Exactly as they appear, retype the lines from the one containing "At the outset, heavy" through the final line of the data below. Leave pictures out.

[Recorded data]
_____

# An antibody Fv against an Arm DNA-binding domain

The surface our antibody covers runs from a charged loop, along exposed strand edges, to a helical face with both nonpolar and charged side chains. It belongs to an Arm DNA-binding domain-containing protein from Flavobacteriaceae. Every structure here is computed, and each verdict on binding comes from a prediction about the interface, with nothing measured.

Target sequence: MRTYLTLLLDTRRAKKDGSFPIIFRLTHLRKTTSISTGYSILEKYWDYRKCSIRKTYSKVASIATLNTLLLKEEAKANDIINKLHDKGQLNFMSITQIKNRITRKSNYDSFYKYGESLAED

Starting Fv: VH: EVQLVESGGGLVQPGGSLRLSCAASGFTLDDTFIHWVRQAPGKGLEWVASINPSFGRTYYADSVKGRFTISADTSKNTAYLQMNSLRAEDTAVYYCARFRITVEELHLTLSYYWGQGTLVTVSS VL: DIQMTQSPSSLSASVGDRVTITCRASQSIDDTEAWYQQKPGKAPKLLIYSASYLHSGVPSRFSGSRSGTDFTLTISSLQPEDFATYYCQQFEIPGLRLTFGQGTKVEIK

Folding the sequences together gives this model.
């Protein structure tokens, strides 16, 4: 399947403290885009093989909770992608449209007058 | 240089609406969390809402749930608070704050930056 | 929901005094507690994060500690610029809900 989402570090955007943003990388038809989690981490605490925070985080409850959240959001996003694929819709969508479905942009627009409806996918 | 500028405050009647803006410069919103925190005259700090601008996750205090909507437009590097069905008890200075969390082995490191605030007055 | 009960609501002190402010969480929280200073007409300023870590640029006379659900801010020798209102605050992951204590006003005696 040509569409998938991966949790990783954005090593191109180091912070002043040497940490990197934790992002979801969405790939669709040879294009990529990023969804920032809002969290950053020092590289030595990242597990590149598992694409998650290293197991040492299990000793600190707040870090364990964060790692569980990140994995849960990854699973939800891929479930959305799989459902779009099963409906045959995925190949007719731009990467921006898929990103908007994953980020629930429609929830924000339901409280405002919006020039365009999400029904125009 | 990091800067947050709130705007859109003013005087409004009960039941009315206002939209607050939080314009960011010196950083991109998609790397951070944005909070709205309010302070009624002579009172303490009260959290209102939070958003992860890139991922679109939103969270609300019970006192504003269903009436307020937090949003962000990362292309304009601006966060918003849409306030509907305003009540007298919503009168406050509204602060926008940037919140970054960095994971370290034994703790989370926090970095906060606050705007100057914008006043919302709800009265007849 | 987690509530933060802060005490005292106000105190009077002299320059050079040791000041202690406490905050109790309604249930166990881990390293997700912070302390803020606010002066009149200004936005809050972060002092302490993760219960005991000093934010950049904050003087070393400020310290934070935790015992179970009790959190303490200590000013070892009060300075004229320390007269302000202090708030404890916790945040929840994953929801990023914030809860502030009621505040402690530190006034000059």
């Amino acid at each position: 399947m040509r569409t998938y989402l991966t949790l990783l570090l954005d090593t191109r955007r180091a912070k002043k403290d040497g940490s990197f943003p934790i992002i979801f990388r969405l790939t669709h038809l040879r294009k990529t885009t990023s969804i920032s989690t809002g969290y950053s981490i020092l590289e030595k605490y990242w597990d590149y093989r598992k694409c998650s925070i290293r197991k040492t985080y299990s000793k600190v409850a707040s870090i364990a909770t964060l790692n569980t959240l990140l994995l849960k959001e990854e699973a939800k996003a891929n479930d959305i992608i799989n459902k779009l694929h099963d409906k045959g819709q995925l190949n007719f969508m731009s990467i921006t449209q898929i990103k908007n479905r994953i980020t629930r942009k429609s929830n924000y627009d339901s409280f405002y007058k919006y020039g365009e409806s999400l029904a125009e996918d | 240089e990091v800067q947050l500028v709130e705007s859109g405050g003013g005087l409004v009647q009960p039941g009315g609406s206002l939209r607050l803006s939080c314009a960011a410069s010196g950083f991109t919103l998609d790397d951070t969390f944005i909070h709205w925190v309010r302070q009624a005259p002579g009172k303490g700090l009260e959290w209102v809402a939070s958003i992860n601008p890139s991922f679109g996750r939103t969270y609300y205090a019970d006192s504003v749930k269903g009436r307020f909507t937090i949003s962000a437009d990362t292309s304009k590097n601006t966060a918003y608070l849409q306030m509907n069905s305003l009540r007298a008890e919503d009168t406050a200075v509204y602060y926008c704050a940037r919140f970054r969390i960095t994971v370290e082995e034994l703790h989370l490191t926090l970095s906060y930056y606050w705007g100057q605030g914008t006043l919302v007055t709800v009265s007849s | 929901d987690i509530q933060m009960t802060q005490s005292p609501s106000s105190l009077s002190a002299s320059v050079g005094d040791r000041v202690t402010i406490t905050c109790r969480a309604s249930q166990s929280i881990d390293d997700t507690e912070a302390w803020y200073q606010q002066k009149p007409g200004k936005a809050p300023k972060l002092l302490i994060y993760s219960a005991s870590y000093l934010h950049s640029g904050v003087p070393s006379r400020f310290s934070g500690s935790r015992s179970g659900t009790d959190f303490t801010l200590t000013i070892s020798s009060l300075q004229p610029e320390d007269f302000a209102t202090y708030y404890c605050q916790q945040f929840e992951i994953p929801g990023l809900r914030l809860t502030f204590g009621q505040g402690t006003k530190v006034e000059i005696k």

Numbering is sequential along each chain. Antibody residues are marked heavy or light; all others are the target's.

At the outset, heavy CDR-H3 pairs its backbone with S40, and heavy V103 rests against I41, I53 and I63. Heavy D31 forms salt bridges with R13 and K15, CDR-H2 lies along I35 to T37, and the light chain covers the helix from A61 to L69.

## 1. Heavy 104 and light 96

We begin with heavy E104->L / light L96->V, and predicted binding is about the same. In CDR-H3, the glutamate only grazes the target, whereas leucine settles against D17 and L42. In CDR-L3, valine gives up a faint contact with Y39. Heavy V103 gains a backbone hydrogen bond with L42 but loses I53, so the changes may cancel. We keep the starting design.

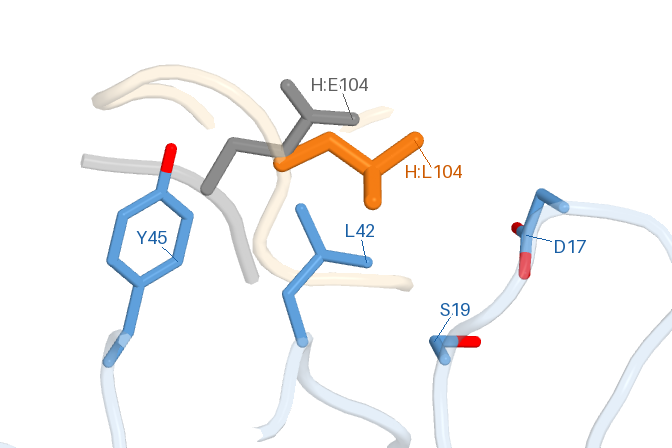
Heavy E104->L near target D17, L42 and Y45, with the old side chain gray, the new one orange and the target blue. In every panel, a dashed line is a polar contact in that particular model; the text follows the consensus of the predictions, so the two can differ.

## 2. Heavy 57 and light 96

_____

**Exercise response:**
At the outset, heavy CDR-H3 pairs its backbone with S40, and heavy V103 rests against I41, I53 and I63. Heavy D31 forms salt bridges with R13 and K15, CDR-H2 lies along I35 to T37, and the light chain covers the helix from A61 to L69.

## 1. Heavy 104 and light 96

We begin with heavy E104->L / light L96->V, and predicted binding is about the same. In CDR-H3, the glutamate only grazes the target, whereas leucine settles against D17 and L42. In CDR-L3, valine gives up a faint contact with Y39. Heavy V103 gains a backbone hydrogen bond with L42 but loses I53, so the changes may cancel. We keep the starting design.

Heavy E104->L near target D17, L42 and Y45, with the old side chain gray, the new one orange and the target blue. In every panel, a dashed line is a polar contact in that particular model; the text follows the consensus of the predictions, so the two can differ.

## 2. Heavy 57 and light 96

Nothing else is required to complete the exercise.